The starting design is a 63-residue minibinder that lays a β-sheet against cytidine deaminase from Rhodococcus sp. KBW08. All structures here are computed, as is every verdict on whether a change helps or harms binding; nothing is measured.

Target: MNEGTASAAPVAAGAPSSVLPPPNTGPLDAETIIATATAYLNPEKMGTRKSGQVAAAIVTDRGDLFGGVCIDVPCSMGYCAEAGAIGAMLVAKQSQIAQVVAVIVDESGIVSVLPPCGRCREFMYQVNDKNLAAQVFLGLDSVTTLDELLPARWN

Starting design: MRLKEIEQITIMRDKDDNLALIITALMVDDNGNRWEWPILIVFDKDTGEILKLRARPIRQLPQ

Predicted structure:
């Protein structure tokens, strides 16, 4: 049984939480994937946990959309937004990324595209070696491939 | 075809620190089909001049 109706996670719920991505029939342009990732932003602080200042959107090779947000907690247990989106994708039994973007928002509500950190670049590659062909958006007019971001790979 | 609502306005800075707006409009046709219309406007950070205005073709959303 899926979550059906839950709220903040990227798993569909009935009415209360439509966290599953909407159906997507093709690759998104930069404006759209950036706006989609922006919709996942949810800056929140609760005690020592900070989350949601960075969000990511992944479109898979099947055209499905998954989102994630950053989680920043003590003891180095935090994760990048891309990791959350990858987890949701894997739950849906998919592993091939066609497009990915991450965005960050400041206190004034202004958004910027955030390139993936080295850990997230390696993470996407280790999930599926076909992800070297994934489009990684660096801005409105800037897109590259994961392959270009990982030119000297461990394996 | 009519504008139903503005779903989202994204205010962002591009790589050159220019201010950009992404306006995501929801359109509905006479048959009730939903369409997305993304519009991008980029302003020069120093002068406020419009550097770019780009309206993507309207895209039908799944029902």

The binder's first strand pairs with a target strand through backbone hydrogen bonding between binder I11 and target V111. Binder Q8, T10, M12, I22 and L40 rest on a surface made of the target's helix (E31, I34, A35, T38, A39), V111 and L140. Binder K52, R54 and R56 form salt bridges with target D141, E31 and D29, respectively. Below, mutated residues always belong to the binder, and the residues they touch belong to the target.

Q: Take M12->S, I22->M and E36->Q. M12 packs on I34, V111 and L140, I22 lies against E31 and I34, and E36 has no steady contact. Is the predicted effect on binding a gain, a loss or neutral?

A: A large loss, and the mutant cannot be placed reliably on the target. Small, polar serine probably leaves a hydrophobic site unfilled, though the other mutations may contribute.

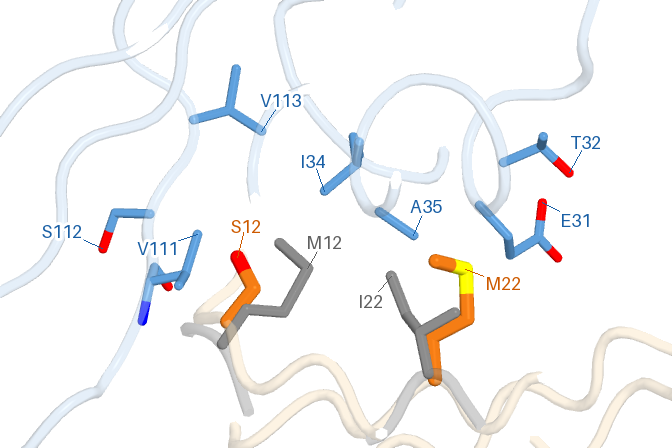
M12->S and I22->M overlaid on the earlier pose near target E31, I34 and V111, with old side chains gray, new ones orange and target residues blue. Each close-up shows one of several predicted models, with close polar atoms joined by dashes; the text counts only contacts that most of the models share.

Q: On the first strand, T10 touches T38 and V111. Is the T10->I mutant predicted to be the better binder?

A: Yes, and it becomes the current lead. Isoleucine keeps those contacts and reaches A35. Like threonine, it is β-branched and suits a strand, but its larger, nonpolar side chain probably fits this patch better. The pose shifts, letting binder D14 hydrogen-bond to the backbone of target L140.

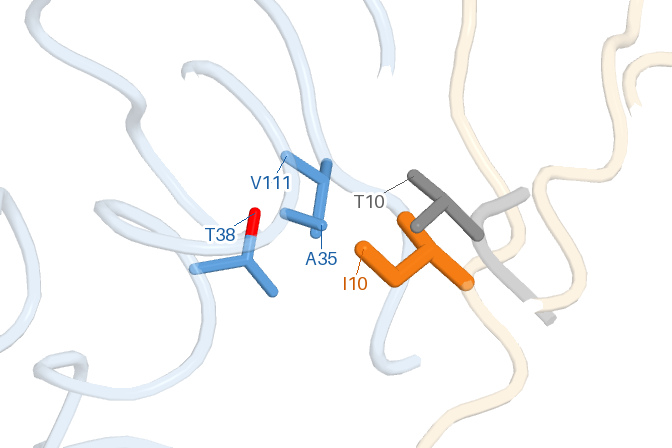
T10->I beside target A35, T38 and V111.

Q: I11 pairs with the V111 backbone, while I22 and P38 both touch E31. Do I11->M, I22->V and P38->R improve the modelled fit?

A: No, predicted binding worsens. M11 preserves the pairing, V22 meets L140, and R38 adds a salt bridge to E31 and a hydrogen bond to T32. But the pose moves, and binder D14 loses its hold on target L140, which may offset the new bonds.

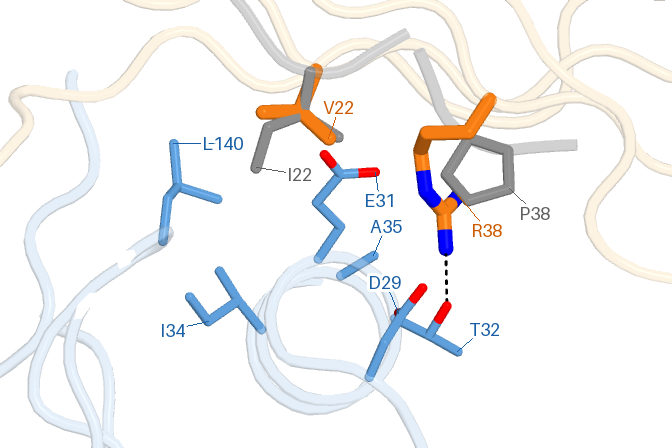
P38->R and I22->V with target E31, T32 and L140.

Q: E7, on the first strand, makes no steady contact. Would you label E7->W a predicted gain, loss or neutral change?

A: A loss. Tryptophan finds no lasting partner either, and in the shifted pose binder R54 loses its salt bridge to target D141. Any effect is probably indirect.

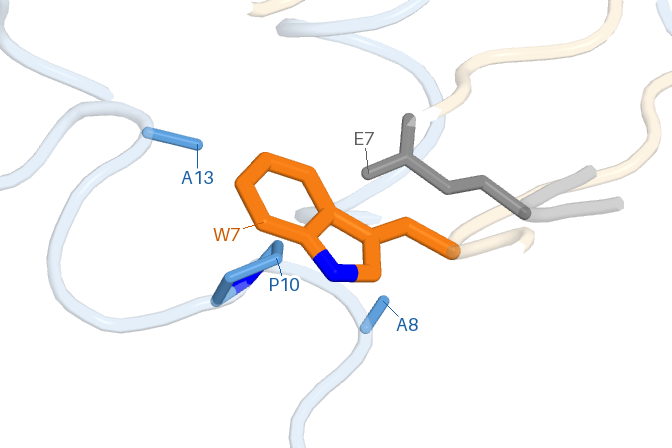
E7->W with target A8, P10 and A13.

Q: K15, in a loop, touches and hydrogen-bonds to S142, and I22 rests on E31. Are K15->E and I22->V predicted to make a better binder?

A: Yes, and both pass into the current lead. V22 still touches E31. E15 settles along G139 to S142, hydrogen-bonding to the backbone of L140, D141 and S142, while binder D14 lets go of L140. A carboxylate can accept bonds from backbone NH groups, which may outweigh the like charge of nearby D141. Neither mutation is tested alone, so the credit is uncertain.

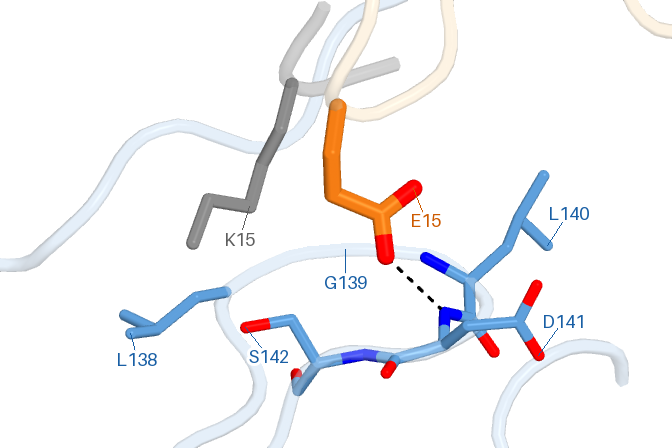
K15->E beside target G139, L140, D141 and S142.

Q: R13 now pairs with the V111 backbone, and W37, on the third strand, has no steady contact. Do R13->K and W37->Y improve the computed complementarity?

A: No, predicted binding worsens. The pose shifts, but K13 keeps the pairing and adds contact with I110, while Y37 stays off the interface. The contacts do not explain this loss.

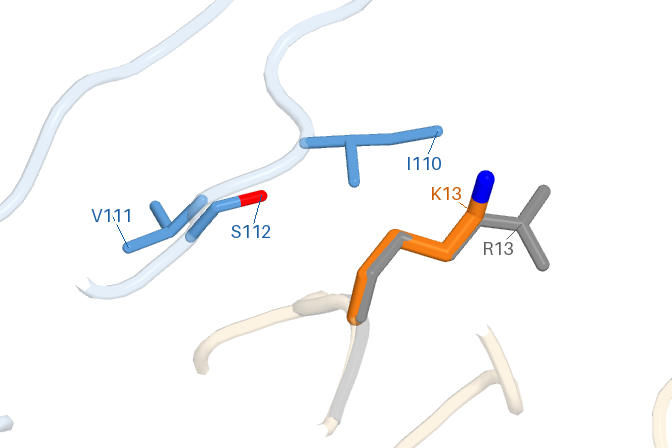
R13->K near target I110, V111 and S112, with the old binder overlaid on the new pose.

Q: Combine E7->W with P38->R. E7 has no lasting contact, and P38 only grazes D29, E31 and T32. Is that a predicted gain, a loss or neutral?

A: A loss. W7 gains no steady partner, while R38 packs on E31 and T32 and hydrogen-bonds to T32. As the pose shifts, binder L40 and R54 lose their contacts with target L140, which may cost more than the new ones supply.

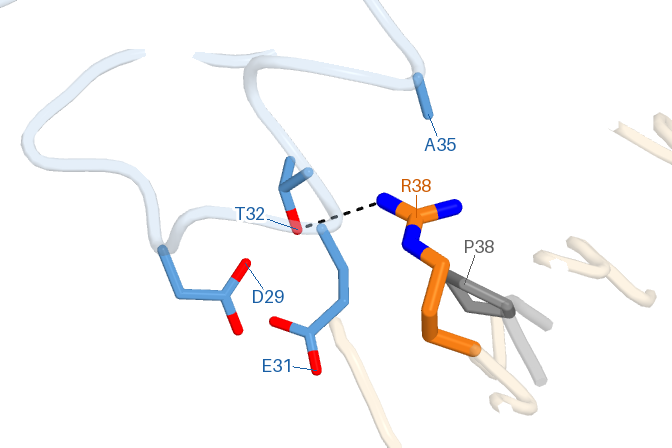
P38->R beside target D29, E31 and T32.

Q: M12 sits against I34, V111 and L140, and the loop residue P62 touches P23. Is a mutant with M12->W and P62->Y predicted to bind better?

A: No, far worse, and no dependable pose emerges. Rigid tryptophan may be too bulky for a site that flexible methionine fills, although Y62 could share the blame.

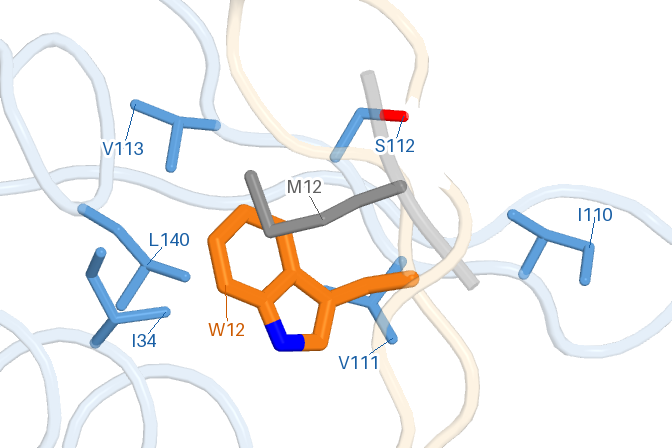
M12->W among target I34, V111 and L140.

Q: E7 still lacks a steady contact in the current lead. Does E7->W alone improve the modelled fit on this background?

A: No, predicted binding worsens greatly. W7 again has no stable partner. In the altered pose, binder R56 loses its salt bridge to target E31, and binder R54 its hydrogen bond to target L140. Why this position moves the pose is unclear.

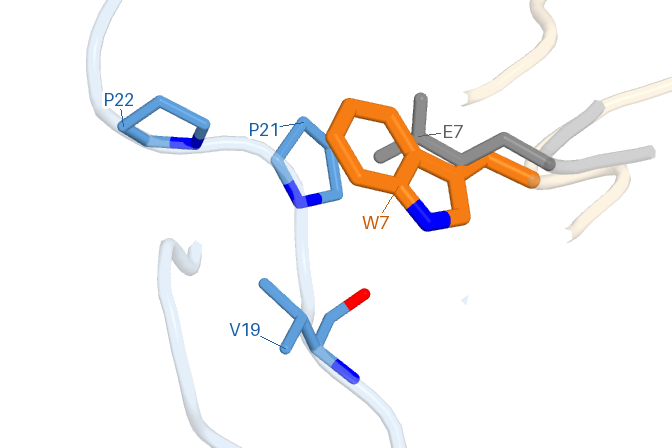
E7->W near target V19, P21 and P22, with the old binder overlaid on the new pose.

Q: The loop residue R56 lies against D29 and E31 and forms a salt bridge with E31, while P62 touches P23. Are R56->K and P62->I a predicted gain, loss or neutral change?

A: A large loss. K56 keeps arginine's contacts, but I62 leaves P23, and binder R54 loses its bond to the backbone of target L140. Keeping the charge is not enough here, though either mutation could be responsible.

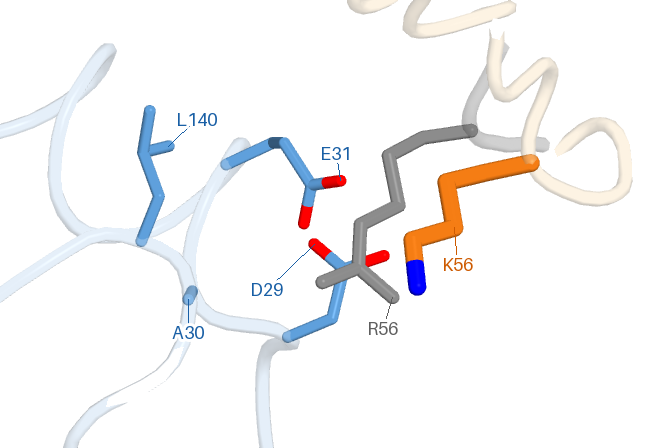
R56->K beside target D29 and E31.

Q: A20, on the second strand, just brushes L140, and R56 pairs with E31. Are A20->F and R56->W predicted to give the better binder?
----
## Work order
The required answer is the run of lines above, starting at the line with "E7->W near target" and ending at the line with "Q: The loop", reproduced exactly with both ends.

## Finished exercise
E7->W near target V19, P21 and P22, with the old binder overlaid on the new pose.

Q: The loop residue R56 lies against D29 and E31 and forms a salt bridge with E31, while P62 touches P23. Are R56->K and P62->I a predicted gain, loss or neutral change?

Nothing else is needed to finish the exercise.